Пять золотых звёзд блистали около сердца; три повыше, две снизу. Никто не брался подсказать «дорогому Леониду Ильичу», что столь неуклюжее расположение регалий вносило беспокойство в эстетическое восприятие наград. Их размещение напоминало перевёрнутую пирамиду, чья фундаментальная подошва болтается в воздухе. Окажись в Кремле староста местного храма, где настоятелем служит отец Иоасаф, дело бы, конечно, поправили. Порука тому – один богомаз: накрасил деревянных яиц к Пасхе, принёс в церковь. Ктитор посмотрел и забраковал:
– Что ты мне Христа вверх ногами нарисовал?
– Как «вверх ногами»?
– Лик должен быть на остром конце, а ты его упёк на широкое основание!

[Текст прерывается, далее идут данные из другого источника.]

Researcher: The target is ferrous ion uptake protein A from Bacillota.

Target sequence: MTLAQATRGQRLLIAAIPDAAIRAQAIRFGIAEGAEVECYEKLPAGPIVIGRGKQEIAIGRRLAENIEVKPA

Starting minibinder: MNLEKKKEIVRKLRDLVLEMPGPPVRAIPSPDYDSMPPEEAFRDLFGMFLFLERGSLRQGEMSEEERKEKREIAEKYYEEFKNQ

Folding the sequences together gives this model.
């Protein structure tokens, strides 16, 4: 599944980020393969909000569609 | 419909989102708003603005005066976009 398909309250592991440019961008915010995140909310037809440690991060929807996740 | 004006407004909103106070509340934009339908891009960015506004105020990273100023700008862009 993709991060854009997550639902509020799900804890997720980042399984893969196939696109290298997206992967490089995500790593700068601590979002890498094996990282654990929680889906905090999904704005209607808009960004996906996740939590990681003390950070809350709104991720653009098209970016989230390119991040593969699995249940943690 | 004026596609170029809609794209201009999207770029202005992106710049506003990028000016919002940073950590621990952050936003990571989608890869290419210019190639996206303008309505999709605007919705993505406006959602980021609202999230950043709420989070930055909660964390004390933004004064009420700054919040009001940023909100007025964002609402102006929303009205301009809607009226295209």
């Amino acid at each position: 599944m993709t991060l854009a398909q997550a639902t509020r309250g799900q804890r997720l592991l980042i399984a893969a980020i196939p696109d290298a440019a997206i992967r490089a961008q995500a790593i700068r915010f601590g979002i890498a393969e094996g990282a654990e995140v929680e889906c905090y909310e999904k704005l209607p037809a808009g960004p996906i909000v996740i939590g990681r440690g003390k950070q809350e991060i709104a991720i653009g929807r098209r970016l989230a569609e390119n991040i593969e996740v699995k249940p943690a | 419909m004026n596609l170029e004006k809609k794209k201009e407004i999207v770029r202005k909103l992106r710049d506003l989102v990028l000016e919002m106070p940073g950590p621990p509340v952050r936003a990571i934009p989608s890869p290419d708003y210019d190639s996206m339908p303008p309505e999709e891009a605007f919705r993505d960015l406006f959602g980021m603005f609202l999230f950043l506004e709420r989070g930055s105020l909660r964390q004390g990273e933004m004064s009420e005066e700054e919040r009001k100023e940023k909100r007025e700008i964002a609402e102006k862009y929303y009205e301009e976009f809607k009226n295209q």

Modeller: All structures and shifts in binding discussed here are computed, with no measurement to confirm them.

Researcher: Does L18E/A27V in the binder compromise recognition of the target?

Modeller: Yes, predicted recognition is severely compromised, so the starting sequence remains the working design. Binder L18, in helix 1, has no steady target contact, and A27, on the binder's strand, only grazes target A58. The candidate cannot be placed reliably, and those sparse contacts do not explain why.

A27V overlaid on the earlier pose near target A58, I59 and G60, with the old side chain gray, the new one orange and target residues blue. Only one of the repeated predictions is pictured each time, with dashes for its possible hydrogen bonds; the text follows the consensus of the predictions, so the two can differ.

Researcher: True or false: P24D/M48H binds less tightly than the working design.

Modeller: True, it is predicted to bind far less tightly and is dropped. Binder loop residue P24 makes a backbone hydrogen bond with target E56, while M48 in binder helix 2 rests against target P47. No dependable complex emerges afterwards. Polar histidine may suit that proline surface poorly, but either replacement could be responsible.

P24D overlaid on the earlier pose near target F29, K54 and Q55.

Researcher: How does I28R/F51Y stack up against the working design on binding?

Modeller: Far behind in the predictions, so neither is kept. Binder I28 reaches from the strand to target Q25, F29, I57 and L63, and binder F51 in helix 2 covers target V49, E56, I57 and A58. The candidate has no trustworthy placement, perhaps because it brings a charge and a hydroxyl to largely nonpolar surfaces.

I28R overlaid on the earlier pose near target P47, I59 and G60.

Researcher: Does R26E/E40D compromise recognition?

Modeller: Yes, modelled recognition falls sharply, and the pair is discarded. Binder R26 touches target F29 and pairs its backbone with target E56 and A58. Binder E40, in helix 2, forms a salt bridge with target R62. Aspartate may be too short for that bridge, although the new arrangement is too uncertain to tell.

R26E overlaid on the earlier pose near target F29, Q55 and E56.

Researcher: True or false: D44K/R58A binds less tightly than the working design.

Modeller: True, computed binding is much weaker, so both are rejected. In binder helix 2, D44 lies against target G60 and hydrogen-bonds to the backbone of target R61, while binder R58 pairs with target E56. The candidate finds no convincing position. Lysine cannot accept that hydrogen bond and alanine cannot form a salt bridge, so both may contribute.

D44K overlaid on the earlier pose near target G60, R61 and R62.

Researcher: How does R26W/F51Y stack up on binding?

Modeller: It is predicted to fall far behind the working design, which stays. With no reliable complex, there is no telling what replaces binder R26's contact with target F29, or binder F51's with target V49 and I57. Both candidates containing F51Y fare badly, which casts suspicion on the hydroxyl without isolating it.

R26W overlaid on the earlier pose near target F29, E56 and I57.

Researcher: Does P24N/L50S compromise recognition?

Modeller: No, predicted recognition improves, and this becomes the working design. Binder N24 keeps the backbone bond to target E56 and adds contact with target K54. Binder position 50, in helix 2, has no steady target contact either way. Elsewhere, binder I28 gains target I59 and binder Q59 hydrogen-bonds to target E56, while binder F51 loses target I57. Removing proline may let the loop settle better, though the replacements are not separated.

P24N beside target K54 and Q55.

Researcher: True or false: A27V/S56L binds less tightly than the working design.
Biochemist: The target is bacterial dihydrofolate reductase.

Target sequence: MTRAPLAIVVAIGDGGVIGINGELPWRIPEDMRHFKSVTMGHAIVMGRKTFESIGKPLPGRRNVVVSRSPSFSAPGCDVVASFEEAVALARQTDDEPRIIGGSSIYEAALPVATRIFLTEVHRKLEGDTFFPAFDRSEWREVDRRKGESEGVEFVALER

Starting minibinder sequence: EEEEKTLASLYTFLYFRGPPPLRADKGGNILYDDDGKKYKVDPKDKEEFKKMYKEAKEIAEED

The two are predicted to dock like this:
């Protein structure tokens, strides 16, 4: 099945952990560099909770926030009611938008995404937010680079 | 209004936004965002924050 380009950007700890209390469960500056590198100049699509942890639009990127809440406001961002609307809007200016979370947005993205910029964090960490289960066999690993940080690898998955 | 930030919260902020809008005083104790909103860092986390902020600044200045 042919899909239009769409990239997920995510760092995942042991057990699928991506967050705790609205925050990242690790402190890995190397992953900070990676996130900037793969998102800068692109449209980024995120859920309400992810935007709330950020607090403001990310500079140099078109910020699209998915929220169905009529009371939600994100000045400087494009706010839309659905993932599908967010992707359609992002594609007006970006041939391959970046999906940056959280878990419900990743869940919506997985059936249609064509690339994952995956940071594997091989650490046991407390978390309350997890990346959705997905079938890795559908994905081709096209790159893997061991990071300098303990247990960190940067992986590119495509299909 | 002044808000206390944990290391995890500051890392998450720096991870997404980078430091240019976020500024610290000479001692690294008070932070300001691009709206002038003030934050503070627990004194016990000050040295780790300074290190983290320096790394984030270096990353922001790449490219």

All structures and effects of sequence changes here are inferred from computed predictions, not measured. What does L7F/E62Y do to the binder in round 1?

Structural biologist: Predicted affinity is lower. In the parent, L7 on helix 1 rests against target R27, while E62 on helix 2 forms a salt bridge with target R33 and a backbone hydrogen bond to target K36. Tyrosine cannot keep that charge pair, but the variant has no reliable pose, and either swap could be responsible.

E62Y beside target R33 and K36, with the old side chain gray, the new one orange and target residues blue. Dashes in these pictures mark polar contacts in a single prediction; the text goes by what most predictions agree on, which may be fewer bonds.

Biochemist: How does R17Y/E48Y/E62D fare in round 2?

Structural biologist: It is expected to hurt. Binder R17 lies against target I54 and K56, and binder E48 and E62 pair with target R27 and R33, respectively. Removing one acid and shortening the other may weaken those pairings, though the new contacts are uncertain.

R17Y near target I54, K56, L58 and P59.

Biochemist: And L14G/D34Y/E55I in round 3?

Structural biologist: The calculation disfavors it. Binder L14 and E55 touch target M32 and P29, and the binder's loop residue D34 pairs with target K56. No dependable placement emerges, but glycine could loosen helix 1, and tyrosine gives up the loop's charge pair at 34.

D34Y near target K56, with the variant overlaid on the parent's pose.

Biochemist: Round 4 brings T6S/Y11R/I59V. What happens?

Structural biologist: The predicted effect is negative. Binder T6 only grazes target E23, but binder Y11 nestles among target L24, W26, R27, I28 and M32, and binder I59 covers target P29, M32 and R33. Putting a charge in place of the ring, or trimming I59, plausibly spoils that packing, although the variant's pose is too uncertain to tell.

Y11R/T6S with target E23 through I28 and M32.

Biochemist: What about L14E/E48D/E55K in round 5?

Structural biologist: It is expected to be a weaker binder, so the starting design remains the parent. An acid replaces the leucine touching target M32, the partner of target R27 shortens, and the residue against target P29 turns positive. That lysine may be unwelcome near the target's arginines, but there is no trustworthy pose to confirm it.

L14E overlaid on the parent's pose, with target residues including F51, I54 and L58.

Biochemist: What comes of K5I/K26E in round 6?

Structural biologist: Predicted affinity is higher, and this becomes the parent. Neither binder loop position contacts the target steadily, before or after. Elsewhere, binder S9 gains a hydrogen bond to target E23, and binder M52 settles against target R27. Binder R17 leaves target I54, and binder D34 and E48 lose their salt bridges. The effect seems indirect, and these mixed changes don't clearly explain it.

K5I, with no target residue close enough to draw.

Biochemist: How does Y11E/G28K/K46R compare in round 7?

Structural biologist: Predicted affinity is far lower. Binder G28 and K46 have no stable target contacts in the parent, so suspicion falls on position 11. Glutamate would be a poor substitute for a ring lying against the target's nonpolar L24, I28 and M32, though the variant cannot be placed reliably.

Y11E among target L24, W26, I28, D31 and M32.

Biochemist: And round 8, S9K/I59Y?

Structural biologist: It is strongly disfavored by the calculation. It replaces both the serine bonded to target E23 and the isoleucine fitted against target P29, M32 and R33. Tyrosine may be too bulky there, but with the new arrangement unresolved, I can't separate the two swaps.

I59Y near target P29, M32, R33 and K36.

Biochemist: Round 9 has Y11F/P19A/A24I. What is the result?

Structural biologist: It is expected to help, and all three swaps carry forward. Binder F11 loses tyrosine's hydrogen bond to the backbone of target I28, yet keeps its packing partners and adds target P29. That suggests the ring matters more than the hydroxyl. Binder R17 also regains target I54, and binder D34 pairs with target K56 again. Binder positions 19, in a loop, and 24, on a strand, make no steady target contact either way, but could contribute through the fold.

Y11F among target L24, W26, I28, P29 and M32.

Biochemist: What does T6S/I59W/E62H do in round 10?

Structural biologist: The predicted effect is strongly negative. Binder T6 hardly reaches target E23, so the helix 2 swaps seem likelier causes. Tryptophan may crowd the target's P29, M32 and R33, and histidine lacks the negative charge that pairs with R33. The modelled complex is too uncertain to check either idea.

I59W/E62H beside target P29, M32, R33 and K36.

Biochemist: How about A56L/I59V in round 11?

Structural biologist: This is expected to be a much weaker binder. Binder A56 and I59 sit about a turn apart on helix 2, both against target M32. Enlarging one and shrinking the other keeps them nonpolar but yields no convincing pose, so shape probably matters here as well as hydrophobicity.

Иногда бывший студент приходил на приморский бульвар и часами сидел на одинокой скамейке, глядя в синюю даль, будто, по выражению живущего в провинции европейского философа, пытался заглянуть за горизонт, в то время когда пролив называли Коровьим бродом в память о возлюбленной Зевса, которую громовержец, опасаясь ревнивой жены, превратил в белоснежную тёлку, что бежала в этот край, спасаясь от оводов, натравленных Герой. Прикатывал сюда на своей коляске и калека в капитанском картузе, чтобы наловить рыбы.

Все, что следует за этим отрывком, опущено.